How to complete this task:
Repeat only the lines running from the beginning of the material through the line that contains "This is the".
########
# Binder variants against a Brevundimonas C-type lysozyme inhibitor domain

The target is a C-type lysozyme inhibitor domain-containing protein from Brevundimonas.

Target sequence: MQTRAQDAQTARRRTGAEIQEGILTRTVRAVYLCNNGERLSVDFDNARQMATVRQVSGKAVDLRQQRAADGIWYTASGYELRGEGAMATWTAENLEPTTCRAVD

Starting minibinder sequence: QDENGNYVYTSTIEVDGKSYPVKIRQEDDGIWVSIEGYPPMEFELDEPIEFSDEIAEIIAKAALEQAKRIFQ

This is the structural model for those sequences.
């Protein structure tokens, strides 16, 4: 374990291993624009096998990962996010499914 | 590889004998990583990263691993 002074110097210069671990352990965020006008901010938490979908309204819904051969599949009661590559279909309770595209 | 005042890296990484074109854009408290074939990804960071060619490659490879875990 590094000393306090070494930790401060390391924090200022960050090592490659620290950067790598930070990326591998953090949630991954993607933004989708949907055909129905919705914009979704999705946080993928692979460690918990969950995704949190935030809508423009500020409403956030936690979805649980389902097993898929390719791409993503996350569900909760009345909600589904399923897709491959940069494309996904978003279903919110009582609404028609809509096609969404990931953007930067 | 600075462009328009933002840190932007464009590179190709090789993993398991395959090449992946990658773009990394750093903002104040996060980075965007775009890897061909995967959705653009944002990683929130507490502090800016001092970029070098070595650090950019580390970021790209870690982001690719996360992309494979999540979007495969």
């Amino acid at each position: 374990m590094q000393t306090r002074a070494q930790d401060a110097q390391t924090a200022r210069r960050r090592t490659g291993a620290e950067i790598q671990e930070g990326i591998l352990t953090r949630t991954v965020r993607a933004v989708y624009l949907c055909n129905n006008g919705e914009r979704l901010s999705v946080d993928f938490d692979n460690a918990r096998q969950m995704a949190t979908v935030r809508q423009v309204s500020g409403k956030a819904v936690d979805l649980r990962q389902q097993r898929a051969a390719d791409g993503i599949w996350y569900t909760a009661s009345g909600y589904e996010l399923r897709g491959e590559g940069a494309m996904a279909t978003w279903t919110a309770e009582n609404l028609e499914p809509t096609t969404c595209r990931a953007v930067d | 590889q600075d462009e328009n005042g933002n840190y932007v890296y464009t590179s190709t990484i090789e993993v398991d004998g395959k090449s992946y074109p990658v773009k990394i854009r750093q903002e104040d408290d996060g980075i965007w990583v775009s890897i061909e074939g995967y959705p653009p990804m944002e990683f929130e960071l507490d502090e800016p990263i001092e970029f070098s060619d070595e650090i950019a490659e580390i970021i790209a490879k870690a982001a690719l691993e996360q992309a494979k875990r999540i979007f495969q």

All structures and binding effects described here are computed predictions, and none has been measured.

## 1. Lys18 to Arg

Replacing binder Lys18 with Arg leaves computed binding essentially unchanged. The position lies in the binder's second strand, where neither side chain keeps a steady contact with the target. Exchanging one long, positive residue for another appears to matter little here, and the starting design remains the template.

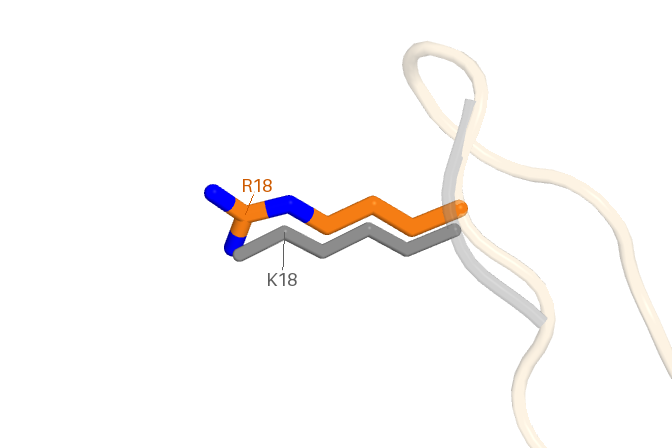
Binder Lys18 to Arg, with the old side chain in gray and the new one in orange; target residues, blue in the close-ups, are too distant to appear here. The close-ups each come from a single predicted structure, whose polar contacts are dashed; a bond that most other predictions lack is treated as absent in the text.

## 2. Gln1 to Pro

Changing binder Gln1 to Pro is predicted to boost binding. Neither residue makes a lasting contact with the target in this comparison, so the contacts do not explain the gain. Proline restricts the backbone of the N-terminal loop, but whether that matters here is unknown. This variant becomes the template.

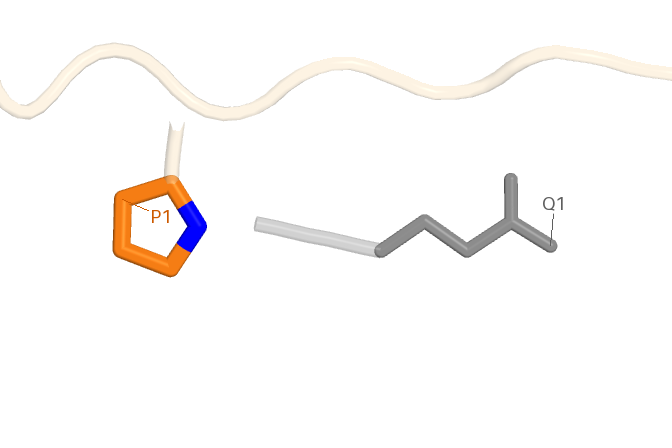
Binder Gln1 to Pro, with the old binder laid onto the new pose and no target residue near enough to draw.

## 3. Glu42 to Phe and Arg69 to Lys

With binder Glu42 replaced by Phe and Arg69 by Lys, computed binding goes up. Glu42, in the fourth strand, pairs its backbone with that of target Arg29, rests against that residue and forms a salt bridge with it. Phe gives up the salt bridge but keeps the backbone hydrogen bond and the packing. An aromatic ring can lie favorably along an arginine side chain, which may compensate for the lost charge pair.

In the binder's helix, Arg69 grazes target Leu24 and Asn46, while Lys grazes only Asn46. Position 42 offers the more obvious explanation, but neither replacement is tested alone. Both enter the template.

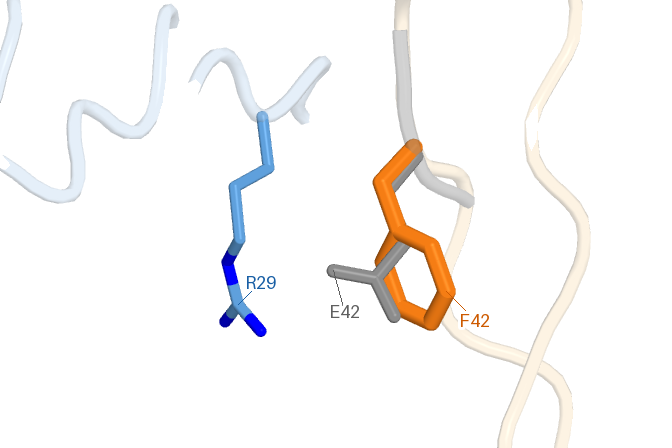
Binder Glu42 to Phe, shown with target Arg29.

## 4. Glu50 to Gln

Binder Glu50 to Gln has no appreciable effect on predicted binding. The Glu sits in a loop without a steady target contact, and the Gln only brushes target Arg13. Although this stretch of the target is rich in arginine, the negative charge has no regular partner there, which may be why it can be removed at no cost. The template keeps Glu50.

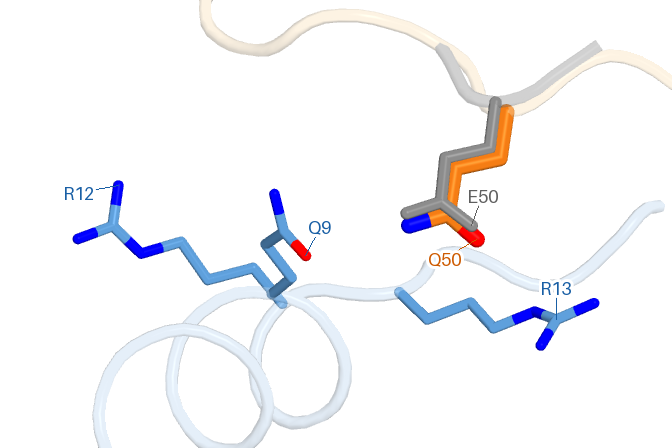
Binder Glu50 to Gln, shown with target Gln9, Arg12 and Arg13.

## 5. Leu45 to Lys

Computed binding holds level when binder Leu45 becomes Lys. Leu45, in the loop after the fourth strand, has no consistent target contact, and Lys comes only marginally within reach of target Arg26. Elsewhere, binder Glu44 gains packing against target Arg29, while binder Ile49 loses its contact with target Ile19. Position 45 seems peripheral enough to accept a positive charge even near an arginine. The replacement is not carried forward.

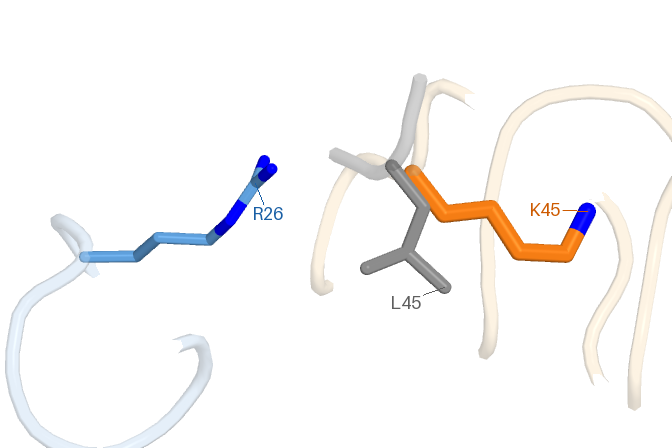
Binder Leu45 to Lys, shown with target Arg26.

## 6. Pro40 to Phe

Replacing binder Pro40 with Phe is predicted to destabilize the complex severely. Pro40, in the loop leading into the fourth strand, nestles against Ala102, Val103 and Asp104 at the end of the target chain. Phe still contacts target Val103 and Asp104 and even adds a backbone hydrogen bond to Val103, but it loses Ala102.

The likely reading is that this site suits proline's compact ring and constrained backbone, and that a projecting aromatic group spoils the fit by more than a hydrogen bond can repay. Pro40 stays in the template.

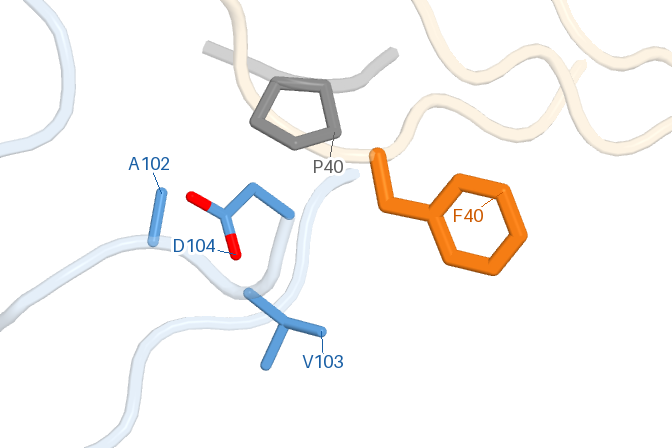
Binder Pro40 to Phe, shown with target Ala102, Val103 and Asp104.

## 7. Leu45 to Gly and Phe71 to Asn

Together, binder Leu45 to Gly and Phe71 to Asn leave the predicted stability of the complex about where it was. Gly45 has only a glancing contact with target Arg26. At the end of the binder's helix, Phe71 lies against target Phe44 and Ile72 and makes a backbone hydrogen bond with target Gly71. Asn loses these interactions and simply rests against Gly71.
########
Worked solution:
# Binder variants against a Brevundimonas C-type lysozyme inhibitor domain

The target is a C-type lysozyme inhibitor domain-containing protein from Brevundimonas.

Target sequence: MQTRAQDAQTARRRTGAEIQEGILTRTVRAVYLCNNGERLSVDFDNARQMATVRQVSGKAVDLRQQRAADGIWYTASGYELRGEGAMATWTAENLEPTTCRAVD

Starting minibinder sequence: QDENGNYVYTSTIEVDGKSYPVKIRQEDDGIWVSIEGYPPMEFELDEPIEFSDEIAEIIAKAALEQAKRIFQ

This is the structural model for those sequences.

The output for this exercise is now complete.